In all kidneys, four samples were obtained from random locations at each of the proximal, mid and distal regions of each kidney for a total of 12 samples/kidney. The tissue samples were weighed, placed in cryovials and flash frozen by immersion into dry ice. The frozen samples were then stored at −70 °C. They were sent in dry ice to an independent laboratory for (blinded) measurement of renal parenchymal norepinephrine levels.
Renal norepinephrine concentrations in the treated animals from this study were also compared to values from naïve control animals of the same age and species (n = 7) with renal tissue sampling performed in an identical fashion to the treated animals.
The safety of ethanol injection was also assessed in a separate nephrotoxicology study (n = 4).

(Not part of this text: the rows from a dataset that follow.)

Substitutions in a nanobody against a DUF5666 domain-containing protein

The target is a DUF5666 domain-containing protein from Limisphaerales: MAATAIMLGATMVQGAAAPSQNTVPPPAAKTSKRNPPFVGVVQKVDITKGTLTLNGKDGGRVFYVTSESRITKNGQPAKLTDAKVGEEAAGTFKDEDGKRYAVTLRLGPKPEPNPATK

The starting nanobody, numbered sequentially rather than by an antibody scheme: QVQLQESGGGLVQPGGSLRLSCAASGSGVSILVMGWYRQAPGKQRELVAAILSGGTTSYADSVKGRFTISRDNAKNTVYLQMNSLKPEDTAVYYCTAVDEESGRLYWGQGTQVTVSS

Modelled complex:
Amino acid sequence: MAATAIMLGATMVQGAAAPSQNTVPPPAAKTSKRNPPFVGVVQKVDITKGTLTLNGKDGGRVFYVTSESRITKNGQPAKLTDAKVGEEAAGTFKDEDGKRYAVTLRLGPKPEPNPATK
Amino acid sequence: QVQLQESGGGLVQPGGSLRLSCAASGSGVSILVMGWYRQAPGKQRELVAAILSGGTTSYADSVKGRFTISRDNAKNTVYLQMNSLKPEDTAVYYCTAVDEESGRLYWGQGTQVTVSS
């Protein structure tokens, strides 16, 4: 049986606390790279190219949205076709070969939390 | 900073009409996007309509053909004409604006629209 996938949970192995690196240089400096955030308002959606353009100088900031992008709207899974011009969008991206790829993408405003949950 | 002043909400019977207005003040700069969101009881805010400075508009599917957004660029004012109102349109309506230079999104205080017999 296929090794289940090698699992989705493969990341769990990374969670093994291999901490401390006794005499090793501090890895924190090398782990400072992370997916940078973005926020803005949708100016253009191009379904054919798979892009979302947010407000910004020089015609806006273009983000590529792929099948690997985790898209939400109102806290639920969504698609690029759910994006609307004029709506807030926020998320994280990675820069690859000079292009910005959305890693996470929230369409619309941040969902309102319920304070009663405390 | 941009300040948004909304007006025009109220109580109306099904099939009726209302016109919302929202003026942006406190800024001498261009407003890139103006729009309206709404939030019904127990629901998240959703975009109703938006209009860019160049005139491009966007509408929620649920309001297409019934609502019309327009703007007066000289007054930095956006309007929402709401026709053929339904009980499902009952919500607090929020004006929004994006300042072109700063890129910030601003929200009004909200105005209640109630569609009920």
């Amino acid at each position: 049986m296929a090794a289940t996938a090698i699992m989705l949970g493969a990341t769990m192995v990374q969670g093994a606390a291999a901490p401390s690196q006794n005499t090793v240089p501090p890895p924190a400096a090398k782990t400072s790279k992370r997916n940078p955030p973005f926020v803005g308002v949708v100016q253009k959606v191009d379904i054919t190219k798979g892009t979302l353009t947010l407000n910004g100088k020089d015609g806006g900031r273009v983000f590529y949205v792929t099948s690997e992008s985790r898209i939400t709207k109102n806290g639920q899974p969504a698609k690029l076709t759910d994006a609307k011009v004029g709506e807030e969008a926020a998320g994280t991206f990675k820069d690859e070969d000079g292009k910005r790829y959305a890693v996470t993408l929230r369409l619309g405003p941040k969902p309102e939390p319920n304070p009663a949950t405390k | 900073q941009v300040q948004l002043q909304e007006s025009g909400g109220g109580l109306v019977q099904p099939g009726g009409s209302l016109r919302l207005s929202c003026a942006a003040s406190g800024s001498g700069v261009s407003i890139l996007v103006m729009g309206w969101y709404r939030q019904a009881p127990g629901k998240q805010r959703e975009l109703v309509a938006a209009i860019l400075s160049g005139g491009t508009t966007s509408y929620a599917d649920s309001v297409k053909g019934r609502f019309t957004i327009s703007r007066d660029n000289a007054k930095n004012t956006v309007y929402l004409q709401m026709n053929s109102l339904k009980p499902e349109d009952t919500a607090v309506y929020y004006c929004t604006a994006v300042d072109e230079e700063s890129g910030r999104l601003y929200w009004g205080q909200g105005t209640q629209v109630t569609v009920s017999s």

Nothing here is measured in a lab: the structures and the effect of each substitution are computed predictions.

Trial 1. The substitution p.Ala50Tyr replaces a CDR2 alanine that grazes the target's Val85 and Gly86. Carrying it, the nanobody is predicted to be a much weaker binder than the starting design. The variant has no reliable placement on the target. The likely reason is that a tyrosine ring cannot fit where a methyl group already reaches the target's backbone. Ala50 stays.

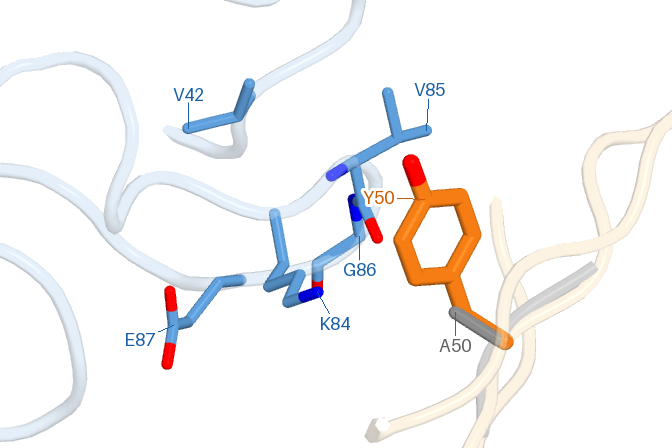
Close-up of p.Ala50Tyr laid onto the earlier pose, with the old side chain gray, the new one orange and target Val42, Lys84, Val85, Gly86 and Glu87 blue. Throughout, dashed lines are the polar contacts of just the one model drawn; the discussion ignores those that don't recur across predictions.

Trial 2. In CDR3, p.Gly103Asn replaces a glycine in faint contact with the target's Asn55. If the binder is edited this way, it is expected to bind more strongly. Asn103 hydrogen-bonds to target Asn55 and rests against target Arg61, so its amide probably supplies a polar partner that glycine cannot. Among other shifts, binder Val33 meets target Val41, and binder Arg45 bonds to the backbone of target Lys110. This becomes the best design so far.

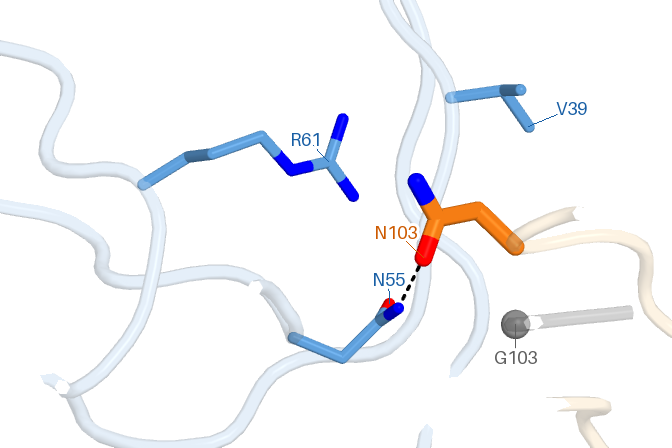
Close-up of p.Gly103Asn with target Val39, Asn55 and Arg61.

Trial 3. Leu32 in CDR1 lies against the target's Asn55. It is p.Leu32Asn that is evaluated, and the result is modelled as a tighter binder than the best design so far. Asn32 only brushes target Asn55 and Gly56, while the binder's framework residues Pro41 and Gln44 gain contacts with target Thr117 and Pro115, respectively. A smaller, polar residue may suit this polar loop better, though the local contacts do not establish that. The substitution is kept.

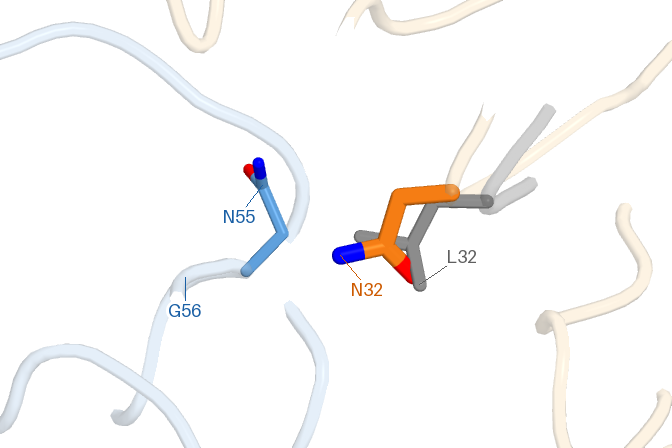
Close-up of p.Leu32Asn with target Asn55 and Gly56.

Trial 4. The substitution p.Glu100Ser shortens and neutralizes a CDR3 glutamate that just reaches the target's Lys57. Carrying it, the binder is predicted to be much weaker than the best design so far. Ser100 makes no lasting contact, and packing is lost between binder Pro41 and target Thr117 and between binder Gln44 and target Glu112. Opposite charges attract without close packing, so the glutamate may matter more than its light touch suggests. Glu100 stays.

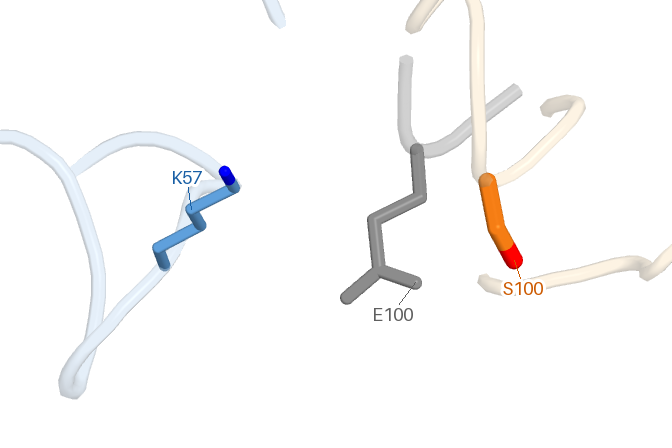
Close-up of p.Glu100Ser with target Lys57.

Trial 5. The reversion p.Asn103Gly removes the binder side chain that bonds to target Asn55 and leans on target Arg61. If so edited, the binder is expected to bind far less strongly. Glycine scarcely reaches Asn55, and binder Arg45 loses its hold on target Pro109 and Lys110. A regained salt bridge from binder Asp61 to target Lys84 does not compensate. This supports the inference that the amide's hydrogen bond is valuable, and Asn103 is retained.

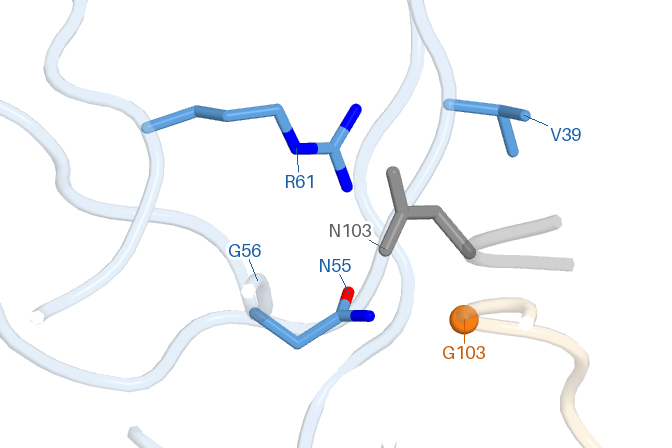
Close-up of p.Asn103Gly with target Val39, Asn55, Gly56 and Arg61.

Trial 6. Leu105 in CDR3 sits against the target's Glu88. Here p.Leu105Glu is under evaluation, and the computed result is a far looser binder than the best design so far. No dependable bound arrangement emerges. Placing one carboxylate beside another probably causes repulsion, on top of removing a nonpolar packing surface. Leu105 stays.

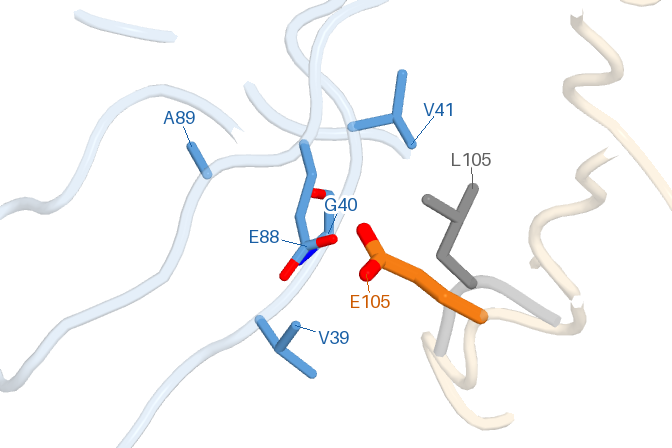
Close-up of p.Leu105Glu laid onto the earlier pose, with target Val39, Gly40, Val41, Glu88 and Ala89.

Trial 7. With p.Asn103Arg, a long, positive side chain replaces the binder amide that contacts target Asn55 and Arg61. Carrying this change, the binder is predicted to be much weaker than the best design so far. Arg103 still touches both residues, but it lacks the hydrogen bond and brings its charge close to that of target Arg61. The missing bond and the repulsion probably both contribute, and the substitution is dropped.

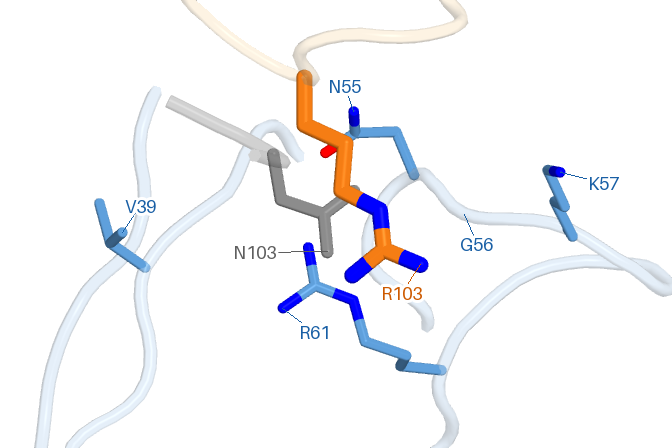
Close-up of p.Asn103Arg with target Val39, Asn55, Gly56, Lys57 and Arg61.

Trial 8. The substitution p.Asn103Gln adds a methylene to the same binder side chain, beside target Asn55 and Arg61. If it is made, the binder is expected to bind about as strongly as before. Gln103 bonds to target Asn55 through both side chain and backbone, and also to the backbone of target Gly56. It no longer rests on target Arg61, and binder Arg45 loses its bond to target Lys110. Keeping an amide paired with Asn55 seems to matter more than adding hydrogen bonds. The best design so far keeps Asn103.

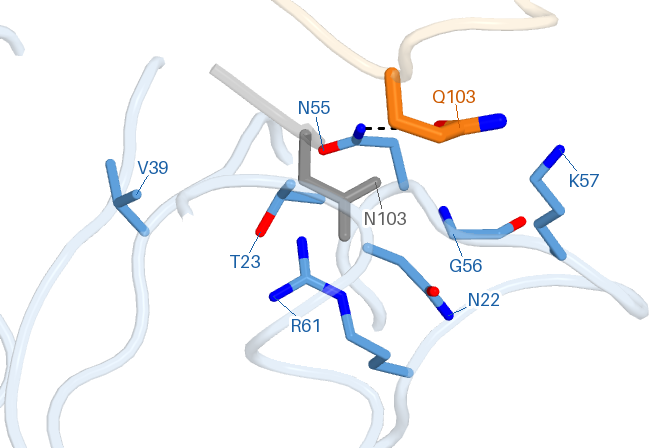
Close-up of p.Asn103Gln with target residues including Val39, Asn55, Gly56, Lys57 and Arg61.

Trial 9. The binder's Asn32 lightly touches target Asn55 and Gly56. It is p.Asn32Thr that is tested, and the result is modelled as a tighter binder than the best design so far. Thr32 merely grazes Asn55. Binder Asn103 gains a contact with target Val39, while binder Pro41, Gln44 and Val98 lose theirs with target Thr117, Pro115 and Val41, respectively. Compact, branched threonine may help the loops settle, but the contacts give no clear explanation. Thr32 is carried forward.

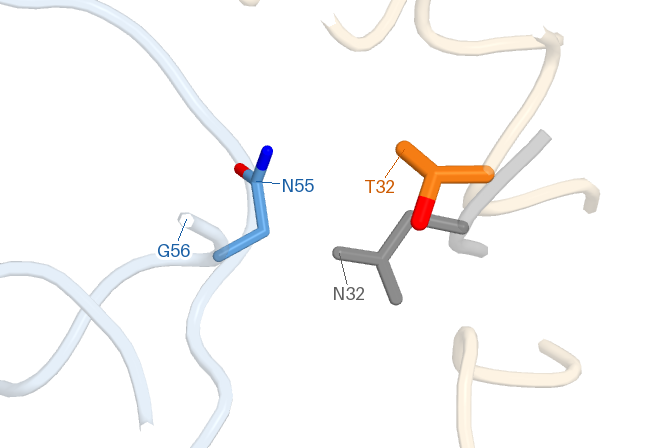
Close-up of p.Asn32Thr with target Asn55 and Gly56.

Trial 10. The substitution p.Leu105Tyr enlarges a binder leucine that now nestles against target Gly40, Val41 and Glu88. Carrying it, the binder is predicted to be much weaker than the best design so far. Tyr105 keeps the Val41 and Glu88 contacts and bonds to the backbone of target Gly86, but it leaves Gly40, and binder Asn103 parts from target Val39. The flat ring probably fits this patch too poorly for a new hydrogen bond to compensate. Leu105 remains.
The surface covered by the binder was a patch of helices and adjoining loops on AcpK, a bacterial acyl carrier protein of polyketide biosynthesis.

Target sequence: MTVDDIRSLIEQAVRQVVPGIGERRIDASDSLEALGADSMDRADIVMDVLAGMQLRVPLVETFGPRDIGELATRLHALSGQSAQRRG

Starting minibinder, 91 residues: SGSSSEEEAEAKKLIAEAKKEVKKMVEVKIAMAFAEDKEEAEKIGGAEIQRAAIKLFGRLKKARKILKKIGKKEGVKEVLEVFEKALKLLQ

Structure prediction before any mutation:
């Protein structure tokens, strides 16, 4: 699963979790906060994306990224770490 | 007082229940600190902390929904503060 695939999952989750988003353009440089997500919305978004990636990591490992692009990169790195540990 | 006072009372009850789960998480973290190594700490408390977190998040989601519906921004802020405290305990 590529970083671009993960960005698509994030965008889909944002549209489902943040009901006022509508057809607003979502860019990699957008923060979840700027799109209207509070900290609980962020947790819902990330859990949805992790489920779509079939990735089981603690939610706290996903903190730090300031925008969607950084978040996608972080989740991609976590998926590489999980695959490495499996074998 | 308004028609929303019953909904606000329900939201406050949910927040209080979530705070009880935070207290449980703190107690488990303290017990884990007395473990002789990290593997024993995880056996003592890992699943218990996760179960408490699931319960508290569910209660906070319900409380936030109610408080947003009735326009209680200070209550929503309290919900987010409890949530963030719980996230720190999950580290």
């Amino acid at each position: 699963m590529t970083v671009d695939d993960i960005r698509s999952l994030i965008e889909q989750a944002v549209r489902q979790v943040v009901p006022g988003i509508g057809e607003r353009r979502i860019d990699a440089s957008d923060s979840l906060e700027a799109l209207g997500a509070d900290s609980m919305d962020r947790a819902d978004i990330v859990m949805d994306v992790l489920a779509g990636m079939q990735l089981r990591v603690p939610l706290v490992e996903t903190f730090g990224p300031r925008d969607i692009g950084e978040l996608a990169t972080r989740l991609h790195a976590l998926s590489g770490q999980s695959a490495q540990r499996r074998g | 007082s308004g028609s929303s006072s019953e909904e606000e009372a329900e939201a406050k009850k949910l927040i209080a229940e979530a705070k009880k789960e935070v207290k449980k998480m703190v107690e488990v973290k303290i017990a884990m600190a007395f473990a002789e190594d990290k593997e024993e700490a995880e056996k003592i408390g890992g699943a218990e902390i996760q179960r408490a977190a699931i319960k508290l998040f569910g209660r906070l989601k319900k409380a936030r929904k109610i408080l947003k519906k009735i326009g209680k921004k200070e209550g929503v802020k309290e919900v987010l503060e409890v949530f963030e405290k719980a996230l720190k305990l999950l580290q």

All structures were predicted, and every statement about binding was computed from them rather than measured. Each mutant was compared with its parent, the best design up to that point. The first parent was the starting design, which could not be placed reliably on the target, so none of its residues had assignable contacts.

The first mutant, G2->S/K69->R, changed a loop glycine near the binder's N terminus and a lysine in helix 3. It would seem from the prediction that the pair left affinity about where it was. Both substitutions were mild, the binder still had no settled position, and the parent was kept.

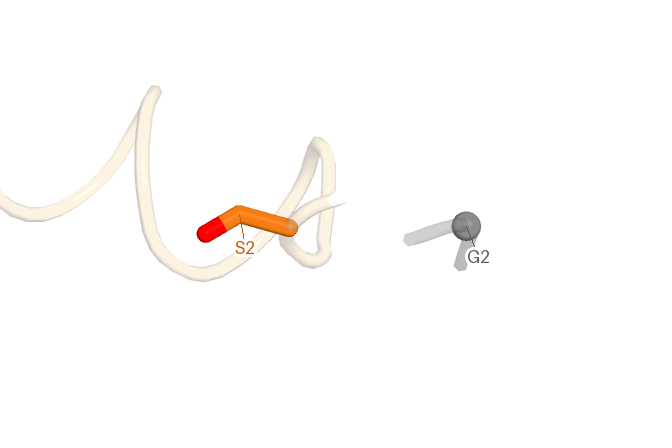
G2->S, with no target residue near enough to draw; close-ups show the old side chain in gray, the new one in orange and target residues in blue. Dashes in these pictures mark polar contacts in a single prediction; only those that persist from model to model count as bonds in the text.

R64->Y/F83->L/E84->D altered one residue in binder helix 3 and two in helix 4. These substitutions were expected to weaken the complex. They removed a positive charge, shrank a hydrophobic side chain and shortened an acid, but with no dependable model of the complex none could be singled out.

After deep engagement of the renal arteries 0.6 ml of EtOH was injected directly in both the right and left renal arteries (1.2 ml total EtOH/animal), over 20–30 s to replicate the timing of injection into the adventitial space when therapeutic EtOH neurolysis was performed. These animals had serial measurement of serum BUN, creatinine, electrolytes and body weight at days 1, 7 and at 30 days after the injection. Histopathological evaluation of the renal parenchyma was performed in all such treated kidneys at 30 days to look for any evidence of renal injury.
Additional, longer-term safety evaluation was obtained with angiographic follow-up at 90 days, in four additional animals (n = 8 arteries) treated with 300 μl (0.30 ml) EtOH. These studies were performed to look for any evidence of late renal artery stenosis (Fig. 13.4).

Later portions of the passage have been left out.